───── RECORDS FOR THE TASK
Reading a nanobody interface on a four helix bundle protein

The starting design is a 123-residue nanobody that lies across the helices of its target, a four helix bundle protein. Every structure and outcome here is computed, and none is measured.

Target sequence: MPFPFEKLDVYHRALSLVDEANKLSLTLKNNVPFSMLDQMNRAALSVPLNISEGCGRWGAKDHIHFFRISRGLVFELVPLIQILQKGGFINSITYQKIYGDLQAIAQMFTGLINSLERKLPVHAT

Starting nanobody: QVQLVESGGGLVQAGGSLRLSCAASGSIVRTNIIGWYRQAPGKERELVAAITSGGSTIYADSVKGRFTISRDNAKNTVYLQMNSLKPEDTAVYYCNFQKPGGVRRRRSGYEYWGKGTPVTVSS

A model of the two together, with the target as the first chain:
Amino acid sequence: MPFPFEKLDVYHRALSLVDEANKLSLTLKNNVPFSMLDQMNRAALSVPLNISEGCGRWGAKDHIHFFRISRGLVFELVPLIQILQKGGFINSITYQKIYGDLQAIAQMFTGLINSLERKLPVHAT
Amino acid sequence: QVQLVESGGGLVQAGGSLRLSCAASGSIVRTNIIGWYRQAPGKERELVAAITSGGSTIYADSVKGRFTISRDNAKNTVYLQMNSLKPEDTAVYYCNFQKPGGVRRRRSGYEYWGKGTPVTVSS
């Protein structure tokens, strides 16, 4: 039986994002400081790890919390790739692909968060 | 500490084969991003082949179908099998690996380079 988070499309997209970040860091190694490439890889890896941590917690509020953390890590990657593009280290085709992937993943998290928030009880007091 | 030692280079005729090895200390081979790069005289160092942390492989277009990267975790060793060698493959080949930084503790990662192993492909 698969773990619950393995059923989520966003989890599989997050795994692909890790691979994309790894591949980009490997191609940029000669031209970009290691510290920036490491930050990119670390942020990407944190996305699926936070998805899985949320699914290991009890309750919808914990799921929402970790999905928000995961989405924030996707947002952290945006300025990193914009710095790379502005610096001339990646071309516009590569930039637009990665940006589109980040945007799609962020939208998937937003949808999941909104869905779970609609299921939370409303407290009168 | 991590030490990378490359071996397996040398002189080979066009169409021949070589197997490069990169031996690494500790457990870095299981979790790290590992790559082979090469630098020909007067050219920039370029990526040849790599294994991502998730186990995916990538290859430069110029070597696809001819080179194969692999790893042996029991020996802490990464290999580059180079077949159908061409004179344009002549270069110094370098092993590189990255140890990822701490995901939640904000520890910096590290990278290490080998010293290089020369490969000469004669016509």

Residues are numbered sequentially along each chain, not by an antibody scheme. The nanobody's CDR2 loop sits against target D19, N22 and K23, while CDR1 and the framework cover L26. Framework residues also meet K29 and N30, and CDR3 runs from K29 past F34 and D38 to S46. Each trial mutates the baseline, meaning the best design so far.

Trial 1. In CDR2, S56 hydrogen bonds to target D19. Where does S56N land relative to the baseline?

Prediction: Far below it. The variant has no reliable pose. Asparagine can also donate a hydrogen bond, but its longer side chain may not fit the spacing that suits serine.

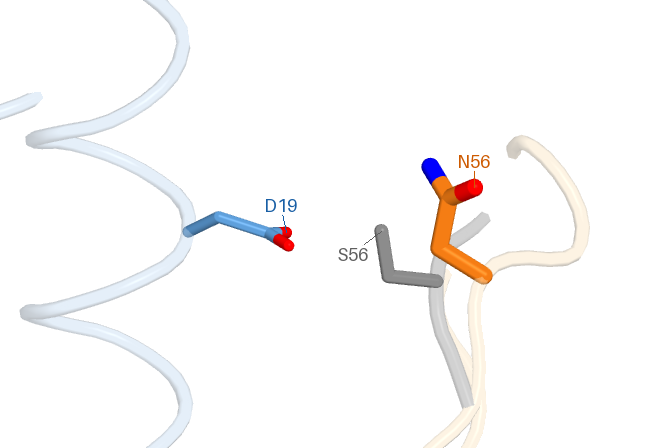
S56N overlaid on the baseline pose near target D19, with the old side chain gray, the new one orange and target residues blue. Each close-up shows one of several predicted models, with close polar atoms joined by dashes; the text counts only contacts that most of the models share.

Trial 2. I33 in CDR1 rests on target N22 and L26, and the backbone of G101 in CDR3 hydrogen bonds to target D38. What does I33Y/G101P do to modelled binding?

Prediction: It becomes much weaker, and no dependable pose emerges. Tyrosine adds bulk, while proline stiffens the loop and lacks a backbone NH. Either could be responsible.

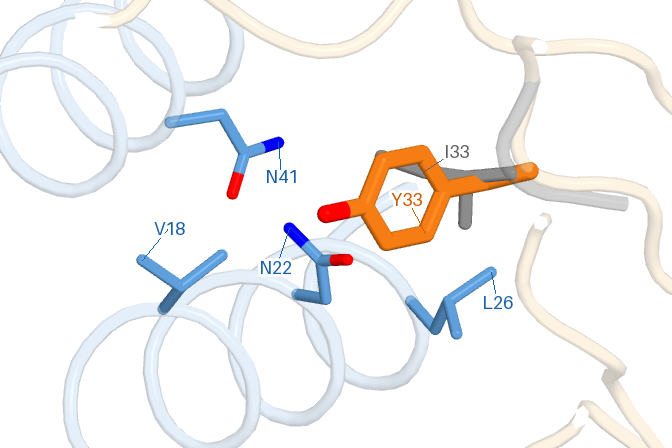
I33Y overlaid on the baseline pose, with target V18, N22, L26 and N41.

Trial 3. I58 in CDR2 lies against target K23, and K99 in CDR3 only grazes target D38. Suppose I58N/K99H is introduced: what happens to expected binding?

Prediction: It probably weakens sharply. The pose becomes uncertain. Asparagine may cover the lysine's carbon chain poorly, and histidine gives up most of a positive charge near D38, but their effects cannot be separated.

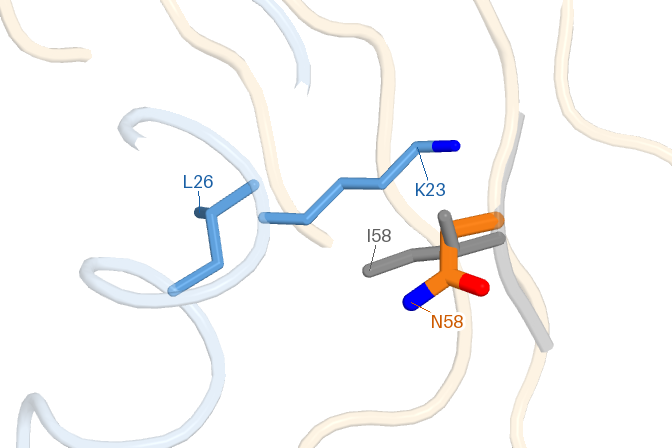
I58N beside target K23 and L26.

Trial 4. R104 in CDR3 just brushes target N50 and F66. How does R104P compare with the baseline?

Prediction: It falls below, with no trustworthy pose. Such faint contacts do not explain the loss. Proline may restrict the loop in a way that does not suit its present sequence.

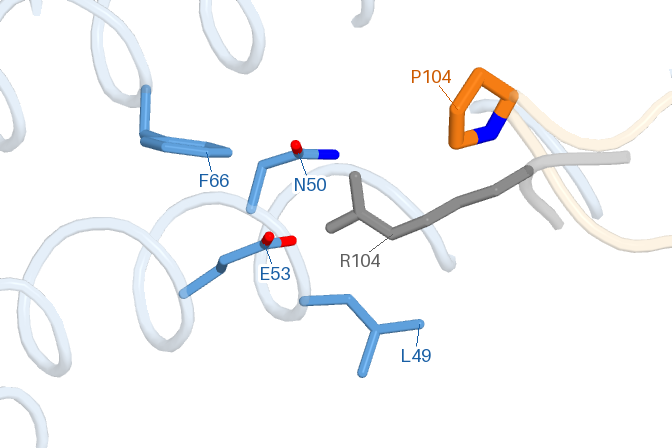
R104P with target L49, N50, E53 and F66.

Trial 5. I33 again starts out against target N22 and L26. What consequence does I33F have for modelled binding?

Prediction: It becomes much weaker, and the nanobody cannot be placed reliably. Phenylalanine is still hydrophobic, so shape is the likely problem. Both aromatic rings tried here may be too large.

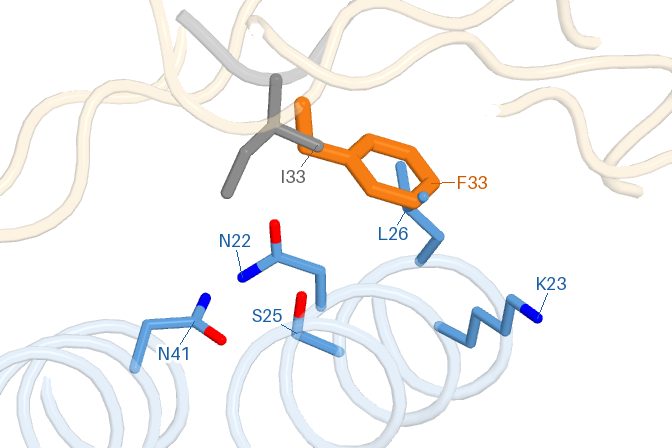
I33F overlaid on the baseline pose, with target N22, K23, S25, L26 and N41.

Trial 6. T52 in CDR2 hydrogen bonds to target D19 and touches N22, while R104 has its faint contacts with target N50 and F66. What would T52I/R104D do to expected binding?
──────────
YOUR OBJECTIVE — Copy out the entries verbatim, but skip every picture.

OUTPUT OF THE EXERCISE —
Reading a nanobody interface on a four helix bundle protein

The starting design is a 123-residue nanobody that lies across the helices of its target, a four helix bundle protein. Every structure and outcome here is computed, and none is measured.

Target sequence: MPFPFEKLDVYHRALSLVDEANKLSLTLKNNVPFSMLDQMNRAALSVPLNISEGCGRWGAKDHIHFFRISRGLVFELVPLIQILQKGGFINSITYQKIYGDLQAIAQMFTGLINSLERKLPVHAT

Starting nanobody: QVQLVESGGGLVQAGGSLRLSCAASGSIVRTNIIGWYRQAPGKERELVAAITSGGSTIYADSVKGRFTISRDNAKNTVYLQMNSLKPEDTAVYYCNFQKPGGVRRRRSGYEYWGKGTPVTVSS

A model of the two together, with the target as the first chain:
Amino acid sequence: MPFPFEKLDVYHRALSLVDEANKLSLTLKNNVPFSMLDQMNRAALSVPLNISEGCGRWGAKDHIHFFRISRGLVFELVPLIQILQKGGFINSITYQKIYGDLQAIAQMFTGLINSLERKLPVHAT
Amino acid sequence: QVQLVESGGGLVQAGGSLRLSCAASGSIVRTNIIGWYRQAPGKERELVAAITSGGSTIYADSVKGRFTISRDNAKNTVYLQMNSLKPEDTAVYYCNFQKPGGVRRRRSGYEYWGKGTPVTVSS
């Protein structure tokens, strides 16, 4: 039986994002400081790890919390790739692909968060 | 500490084969991003082949179908099998690996380079 988070499309997209970040860091190694490439890889890896941590917690509020953390890590990657593009280290085709992937993943998290928030009880007091 | 030692280079005729090895200390081979790069005289160092942390492989277009990267975790060793060698493959080949930084503790990662192993492909 698969773990619950393995059923989520966003989890599989997050795994692909890790691979994309790894591949980009490997191609940029000669031209970009290691510290920036490491930050990119670390942020990407944190996305699926936070998805899985949320699914290991009890309750919808914990799921929402970790999905928000995961989405924030996707947002952290945006300025990193914009710095790379502005610096001339990646071309516009590569930039637009990665940006589109980040945007799609962020939208998937937003949808999941909104869905779970609609299921939370409303407290009168 | 991590030490990378490359071996397996040398002189080979066009169409021949070589197997490069990169031996690494500790457990870095299981979790790290590992790559082979090469630098020909007067050219920039370029990526040849790599294994991502998730186990995916990538290859430069110029070597696809001819080179194969692999790893042996029991020996802490990464290999580059180079077949159908061409004179344009002549270069110094370098092993590189990255140890990822701490995901939640904000520890910096590290990278290490080998010293290089020369490969000469004669016509």

Residues are numbered sequentially along each chain, not by an antibody scheme. The nanobody's CDR2 loop sits against target D19, N22 and K23, while CDR1 and the framework cover L26. Framework residues also meet K29 and N30, and CDR3 runs from K29 past F34 and D38 to S46. Each trial mutates the baseline, meaning the best design so far.

Trial 1. In CDR2, S56 hydrogen bonds to target D19. Where does S56N land relative to the baseline?

Prediction: Far below it. The variant has no reliable pose. Asparagine can also donate a hydrogen bond, but its longer side chain may not fit the spacing that suits serine.

S56N overlaid on the baseline pose near target D19, with the old side chain gray, the new one orange and target residues blue. Each close-up shows one of several predicted models, with close polar atoms joined by dashes; the text counts only contacts that most of the models share.

Trial 2. I33 in CDR1 rests on target N22 and L26, and the backbone of G101 in CDR3 hydrogen bonds to target D38. What does I33Y/G101P do to modelled binding?

Prediction: It becomes much weaker, and no dependable pose emerges. Tyrosine adds bulk, while proline stiffens the loop and lacks a backbone NH. Either could be responsible.

I33Y overlaid on the baseline pose, with target V18, N22, L26 and N41.

Trial 3. I58 in CDR2 lies against target K23, and K99 in CDR3 only grazes target D38. Suppose I58N/K99H is introduced: what happens to expected binding?

Prediction: It probably weakens sharply. The pose becomes uncertain. Asparagine may cover the lysine's carbon chain poorly, and histidine gives up most of a positive charge near D38, but their effects cannot be separated.

I58N beside target K23 and L26.

Trial 4. R104 in CDR3 just brushes target N50 and F66. How does R104P compare with the baseline?

Prediction: It falls below, with no trustworthy pose. Such faint contacts do not explain the loss. Proline may restrict the loop in a way that does not suit its present sequence.

R104P with target L49, N50, E53 and F66.

Trial 5. I33 again starts out against target N22 and L26. What consequence does I33F have for modelled binding?

Prediction: It becomes much weaker, and the nanobody cannot be placed reliably. Phenylalanine is still hydrophobic, so shape is the likely problem. Both aromatic rings tried here may be too large.

I33F overlaid on the baseline pose, with target N22, K23, S25, L26 and N41.

Trial 6. T52 in CDR2 hydrogen bonds to target D19 and touches N22, while R104 has its faint contacts with target N50 and F66. What would T52I/R104D do to expected binding?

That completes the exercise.